Where the word "predictions" appears in a line below, copy the whole line.
★ ★ ★
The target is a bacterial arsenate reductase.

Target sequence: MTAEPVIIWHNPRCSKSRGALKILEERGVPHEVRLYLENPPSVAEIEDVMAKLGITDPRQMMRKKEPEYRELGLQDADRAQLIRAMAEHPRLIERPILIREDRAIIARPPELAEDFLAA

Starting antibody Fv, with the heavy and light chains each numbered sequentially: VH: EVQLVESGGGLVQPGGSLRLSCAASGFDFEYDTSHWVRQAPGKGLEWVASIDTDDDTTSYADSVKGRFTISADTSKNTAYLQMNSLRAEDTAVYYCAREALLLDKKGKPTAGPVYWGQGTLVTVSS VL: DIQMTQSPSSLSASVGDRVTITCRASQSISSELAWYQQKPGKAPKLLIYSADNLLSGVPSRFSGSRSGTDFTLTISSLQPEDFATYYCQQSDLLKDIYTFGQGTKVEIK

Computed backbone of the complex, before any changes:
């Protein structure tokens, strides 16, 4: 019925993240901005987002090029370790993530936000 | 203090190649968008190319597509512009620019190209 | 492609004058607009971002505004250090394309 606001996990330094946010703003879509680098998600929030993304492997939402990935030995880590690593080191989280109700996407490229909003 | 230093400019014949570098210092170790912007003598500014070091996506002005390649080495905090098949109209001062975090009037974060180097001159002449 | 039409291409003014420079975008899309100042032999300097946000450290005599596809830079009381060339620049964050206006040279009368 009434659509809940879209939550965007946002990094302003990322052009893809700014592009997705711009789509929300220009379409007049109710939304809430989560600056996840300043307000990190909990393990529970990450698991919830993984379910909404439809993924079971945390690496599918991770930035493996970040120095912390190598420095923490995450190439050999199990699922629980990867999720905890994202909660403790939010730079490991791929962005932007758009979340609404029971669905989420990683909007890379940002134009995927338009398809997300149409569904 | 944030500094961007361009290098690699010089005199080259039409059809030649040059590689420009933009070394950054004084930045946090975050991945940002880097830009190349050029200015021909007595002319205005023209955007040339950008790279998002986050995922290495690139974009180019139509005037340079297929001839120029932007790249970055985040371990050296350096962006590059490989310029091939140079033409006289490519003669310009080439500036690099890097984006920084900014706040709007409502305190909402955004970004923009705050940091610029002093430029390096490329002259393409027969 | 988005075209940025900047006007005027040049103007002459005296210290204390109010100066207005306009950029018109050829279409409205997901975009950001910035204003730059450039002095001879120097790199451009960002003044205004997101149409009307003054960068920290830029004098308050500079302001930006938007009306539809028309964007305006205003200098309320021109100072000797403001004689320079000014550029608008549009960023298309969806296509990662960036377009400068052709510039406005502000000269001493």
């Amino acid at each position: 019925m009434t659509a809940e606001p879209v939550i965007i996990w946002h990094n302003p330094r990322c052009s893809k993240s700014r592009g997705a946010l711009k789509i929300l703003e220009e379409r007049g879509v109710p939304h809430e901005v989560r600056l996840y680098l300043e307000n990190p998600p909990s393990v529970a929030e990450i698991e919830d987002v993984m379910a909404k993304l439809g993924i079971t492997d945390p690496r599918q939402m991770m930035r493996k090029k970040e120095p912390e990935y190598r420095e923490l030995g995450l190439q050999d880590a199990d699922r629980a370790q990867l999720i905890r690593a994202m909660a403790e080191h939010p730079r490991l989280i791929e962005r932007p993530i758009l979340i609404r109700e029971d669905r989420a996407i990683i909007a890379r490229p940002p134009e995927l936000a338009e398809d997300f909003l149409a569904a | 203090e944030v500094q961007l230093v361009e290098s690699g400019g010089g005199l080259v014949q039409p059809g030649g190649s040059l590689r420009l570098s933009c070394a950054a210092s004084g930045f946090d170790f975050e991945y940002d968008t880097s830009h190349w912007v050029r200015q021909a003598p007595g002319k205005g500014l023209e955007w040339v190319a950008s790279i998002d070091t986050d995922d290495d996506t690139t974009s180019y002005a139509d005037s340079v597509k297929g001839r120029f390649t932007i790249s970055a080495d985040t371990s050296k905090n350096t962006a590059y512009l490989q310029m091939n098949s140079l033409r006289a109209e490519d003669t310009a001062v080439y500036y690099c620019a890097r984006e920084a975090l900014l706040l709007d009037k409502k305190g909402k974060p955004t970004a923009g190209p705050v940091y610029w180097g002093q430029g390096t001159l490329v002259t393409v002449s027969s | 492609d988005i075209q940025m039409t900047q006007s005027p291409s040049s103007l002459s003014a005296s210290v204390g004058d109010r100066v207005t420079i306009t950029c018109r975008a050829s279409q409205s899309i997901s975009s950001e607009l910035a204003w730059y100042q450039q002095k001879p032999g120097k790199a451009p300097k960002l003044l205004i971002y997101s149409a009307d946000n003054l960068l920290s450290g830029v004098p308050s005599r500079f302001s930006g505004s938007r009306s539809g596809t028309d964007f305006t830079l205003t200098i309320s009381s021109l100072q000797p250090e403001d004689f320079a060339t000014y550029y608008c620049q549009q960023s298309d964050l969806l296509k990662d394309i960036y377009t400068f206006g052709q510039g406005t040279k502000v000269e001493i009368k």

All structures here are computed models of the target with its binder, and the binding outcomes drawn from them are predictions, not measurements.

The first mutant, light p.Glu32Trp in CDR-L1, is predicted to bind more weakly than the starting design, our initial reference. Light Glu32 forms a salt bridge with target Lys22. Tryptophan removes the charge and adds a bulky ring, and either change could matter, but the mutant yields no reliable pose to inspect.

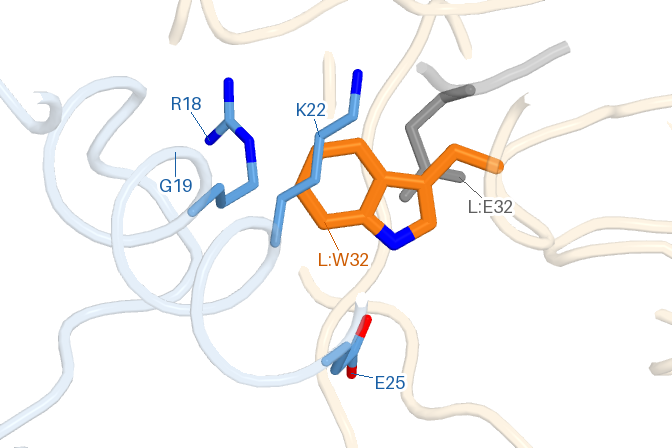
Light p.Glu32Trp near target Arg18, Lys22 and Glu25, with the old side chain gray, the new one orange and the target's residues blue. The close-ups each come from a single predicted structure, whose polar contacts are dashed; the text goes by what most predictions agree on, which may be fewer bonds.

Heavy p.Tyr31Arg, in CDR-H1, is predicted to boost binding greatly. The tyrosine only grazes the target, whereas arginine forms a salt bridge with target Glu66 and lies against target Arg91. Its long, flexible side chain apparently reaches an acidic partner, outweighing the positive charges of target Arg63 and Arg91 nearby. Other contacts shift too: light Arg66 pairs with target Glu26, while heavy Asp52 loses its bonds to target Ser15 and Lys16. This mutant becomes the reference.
★ ★ ★
● Solved problem
All structures here are computed models of the target with its binder, and the binding outcomes drawn from them are predictions, not measurements.
Light p.Glu32Trp near target Arg18, Lys22 and Glu25, with the old side chain gray, the new one orange and the target's residues blue. The close-ups each come from a single predicted structure, whose polar contacts are dashed; the text goes by what most predictions agree on, which may be fewer bonds.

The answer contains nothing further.